Friction energy harvesting on bismuth tungstate catalyst for tribocatalytic degradation of organic pollutants

Mechanical energy as the green and sustainable energy source widely distributes in natural environment. In this paper, we successfully realize the conversion of mechanical energy through a friction route on the tribocatalyst of Bi2WO6. Under magnetic stirring, the friction between the PTFE-sealed magnetic bar and the catalyst particles resulted in the electron transfer crossing the contact interface, in which PTFE accepted the electrons and simultaneously the holes were left on the catalyst. The positively charged catalyst was demonstrated through electrostatic attraction and repulsion tests.
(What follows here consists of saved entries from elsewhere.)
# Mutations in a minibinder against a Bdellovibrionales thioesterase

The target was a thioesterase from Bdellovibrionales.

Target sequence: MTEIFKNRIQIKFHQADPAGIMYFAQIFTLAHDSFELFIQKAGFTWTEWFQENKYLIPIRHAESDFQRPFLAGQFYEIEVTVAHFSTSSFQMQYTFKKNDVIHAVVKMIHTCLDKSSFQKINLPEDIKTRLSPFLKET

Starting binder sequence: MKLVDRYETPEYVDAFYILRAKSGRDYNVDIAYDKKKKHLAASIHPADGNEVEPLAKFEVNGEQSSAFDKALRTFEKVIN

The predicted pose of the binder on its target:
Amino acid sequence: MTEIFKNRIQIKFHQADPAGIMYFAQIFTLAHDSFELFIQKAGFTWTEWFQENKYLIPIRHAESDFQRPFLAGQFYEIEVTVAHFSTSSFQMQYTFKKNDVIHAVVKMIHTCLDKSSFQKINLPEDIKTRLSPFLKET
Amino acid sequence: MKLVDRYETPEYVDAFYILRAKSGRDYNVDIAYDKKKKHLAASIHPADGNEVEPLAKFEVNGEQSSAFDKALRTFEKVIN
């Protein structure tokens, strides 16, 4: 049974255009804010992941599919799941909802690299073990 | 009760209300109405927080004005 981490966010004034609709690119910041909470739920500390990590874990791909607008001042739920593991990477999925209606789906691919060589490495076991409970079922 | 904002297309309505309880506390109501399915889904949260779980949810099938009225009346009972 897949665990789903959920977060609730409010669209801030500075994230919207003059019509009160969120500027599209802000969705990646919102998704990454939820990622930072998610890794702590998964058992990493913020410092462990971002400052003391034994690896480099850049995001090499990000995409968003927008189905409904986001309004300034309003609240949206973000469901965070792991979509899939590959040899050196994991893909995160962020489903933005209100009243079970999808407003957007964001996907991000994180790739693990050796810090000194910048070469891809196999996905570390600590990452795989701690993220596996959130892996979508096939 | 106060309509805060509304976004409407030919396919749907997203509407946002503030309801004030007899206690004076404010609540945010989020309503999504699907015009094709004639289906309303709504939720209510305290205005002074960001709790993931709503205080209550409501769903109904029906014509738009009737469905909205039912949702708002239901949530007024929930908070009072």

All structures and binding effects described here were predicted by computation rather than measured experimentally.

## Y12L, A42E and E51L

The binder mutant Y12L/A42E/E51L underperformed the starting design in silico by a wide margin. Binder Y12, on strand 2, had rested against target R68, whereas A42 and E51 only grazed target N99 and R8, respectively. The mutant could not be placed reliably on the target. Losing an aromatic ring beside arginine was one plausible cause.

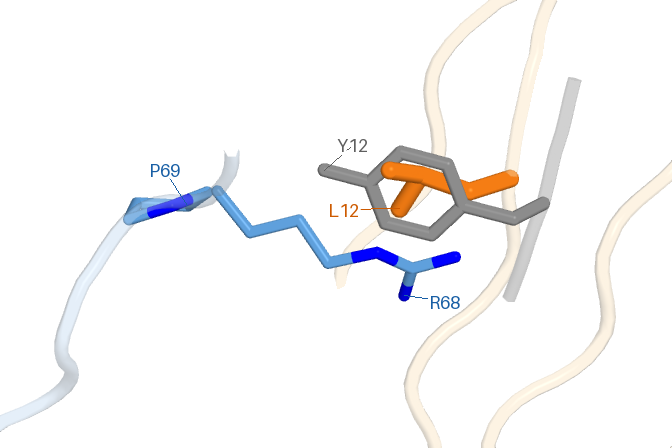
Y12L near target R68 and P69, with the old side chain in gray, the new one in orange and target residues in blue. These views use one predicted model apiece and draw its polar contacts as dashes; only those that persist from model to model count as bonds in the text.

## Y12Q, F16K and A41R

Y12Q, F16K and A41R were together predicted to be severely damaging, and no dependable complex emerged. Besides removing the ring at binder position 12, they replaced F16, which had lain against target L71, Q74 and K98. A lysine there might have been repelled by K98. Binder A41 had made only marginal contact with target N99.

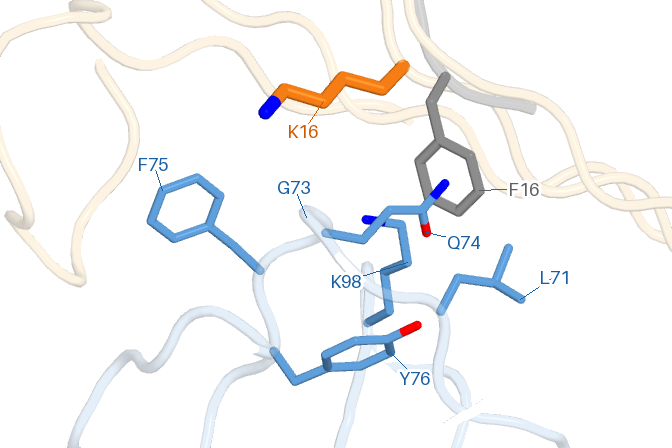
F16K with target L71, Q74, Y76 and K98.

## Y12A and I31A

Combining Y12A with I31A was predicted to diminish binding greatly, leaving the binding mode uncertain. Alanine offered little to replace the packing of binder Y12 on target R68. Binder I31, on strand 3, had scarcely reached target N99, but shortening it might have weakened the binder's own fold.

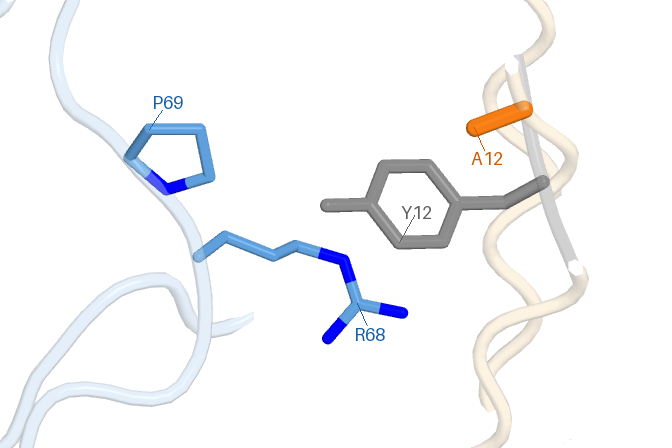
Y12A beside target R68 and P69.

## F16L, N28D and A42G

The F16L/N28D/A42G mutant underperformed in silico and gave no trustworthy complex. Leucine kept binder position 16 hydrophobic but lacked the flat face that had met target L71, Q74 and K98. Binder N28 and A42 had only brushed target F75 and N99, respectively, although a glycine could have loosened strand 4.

Like photocatalytic process, the holes on the valence band of Bi2WO6 have strong oxidative ability that can efficiently oxidize organic pollutants. The tribocatalytic tests showed that the Bi2WO6 could eliminate organic dyes under magnetic stirring in dark, and we could further optimize the tribocatalytic performance via regulating the size of magnetic bar and reactor material. Finally, a high stability of tribocatalysis was revealed by the multiple tests. This work not only develops a green tribocatalysis strategy to oxidative purification of organic pollutants, but also provides a possible pathway to convert mechanical energy in environment to chemical energy, such as potential applications in environmental remediation and sustainable energy. (c) 2020 Elsevier Inc. All rights reserved.

Automated summary

This paper successfully demonstrates the conversion of mechanical energy into energy through friction catalysis with Bi2WO6, showing the effective oxidation of organic pollutants by positively charged catalyst. By adjusting the size of the magnetic bar and reactor material, the tribocatalytic performance can be further optimized.